WHAT YOU SHOULD DO =
Go through the material below and count the lines in which the word "contacts" occurs; the only output is the number.

DATASET RECORDS =

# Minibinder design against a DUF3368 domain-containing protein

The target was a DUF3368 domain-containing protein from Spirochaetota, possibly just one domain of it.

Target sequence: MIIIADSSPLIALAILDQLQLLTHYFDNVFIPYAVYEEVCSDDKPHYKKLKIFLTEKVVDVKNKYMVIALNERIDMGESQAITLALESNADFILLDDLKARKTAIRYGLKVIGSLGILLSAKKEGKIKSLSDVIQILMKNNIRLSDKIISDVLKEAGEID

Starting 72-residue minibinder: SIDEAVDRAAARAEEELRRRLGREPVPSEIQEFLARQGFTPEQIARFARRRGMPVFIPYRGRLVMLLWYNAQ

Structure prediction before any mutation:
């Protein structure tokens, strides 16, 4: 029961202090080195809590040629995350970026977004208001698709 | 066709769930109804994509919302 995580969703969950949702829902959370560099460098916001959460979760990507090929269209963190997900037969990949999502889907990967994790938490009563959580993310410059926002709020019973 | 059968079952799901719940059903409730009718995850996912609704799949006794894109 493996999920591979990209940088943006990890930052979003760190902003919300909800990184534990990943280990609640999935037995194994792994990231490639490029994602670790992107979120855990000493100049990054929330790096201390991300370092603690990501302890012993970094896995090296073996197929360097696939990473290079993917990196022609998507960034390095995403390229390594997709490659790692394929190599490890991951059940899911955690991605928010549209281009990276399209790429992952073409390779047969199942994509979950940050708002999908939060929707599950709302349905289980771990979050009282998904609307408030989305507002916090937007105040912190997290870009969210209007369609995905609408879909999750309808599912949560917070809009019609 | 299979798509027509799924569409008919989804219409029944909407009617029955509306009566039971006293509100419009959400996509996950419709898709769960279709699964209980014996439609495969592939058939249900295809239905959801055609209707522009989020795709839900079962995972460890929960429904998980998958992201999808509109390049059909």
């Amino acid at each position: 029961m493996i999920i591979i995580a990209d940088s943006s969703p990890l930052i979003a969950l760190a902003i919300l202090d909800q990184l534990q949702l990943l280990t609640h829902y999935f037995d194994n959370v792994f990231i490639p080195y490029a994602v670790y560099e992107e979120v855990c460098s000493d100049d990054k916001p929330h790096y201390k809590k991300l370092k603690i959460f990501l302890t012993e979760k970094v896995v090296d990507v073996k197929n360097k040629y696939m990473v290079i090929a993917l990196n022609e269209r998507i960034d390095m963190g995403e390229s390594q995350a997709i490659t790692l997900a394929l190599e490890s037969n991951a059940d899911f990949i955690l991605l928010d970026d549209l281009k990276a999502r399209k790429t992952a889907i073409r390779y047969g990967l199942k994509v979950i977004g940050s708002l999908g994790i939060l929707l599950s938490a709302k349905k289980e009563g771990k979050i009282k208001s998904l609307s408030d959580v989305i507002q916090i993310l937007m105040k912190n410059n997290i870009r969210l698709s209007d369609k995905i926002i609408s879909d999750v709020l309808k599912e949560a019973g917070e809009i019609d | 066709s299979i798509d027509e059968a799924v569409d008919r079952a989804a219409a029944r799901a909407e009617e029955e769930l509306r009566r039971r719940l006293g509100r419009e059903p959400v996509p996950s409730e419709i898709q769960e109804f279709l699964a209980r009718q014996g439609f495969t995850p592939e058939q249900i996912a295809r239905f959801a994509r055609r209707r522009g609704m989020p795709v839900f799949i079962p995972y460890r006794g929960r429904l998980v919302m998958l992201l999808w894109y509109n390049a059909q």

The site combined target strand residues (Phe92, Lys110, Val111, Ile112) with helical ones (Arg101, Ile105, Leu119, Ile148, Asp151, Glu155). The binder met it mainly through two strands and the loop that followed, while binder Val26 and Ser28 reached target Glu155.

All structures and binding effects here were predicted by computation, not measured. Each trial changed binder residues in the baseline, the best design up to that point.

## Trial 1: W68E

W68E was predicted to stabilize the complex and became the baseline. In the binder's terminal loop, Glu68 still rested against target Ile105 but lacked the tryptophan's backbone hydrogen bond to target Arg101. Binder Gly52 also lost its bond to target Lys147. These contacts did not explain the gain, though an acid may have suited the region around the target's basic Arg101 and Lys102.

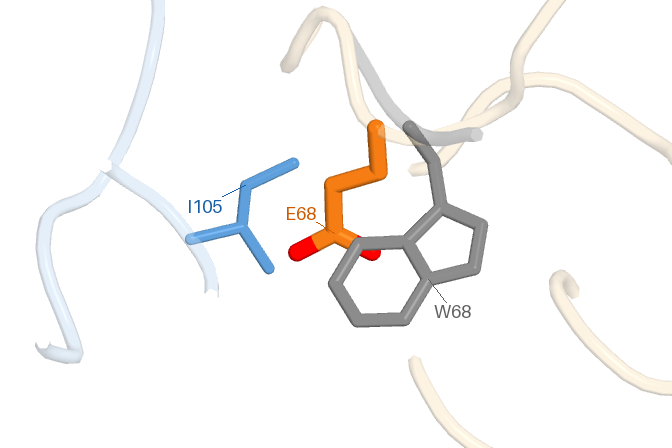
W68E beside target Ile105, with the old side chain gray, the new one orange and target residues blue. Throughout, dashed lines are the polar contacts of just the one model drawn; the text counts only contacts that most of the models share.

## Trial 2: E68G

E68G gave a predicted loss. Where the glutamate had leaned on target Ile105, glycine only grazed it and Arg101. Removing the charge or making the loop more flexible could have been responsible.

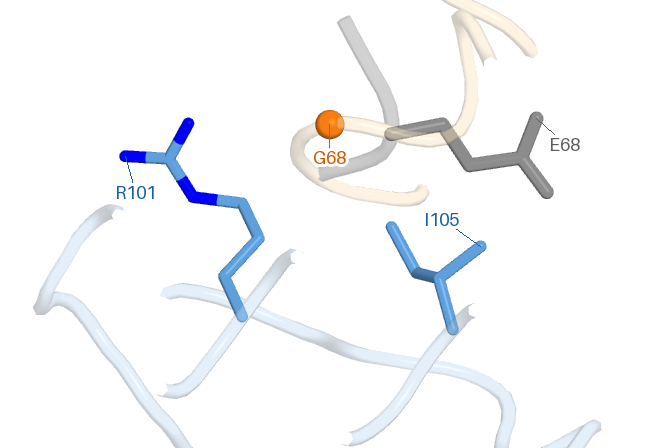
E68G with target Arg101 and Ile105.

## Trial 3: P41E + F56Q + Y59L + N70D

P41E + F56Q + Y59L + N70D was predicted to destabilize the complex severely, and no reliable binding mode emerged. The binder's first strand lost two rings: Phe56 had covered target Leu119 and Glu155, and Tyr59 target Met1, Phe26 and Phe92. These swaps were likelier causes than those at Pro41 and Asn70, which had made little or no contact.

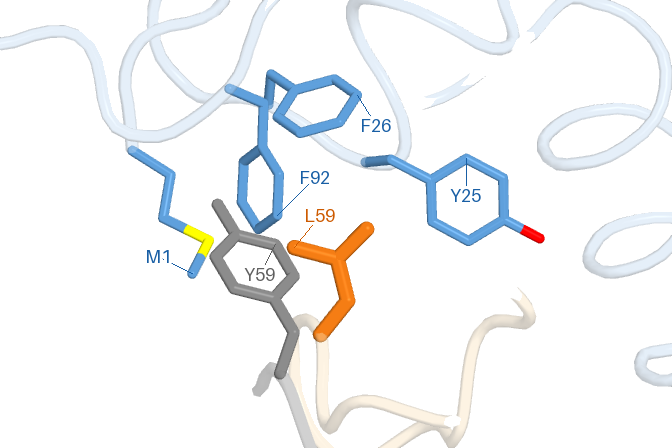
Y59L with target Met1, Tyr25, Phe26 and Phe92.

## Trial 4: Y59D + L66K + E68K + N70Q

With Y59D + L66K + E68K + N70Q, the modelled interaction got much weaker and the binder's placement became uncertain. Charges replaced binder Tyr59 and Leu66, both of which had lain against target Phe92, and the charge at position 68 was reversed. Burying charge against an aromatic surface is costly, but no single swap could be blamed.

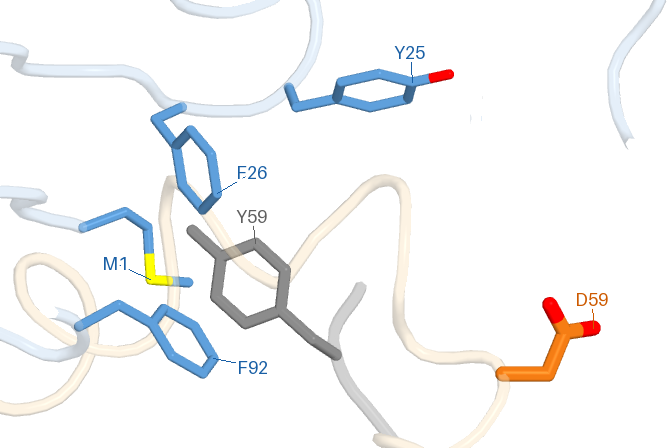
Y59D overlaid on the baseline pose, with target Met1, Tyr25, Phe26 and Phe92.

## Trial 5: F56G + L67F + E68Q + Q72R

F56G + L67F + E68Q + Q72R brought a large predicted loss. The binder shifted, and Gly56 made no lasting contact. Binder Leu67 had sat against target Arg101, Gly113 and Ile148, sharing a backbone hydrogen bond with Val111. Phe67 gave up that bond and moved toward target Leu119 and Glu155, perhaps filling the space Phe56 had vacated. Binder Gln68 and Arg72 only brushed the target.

SOLUTION FOR THIS PROBLEM =
2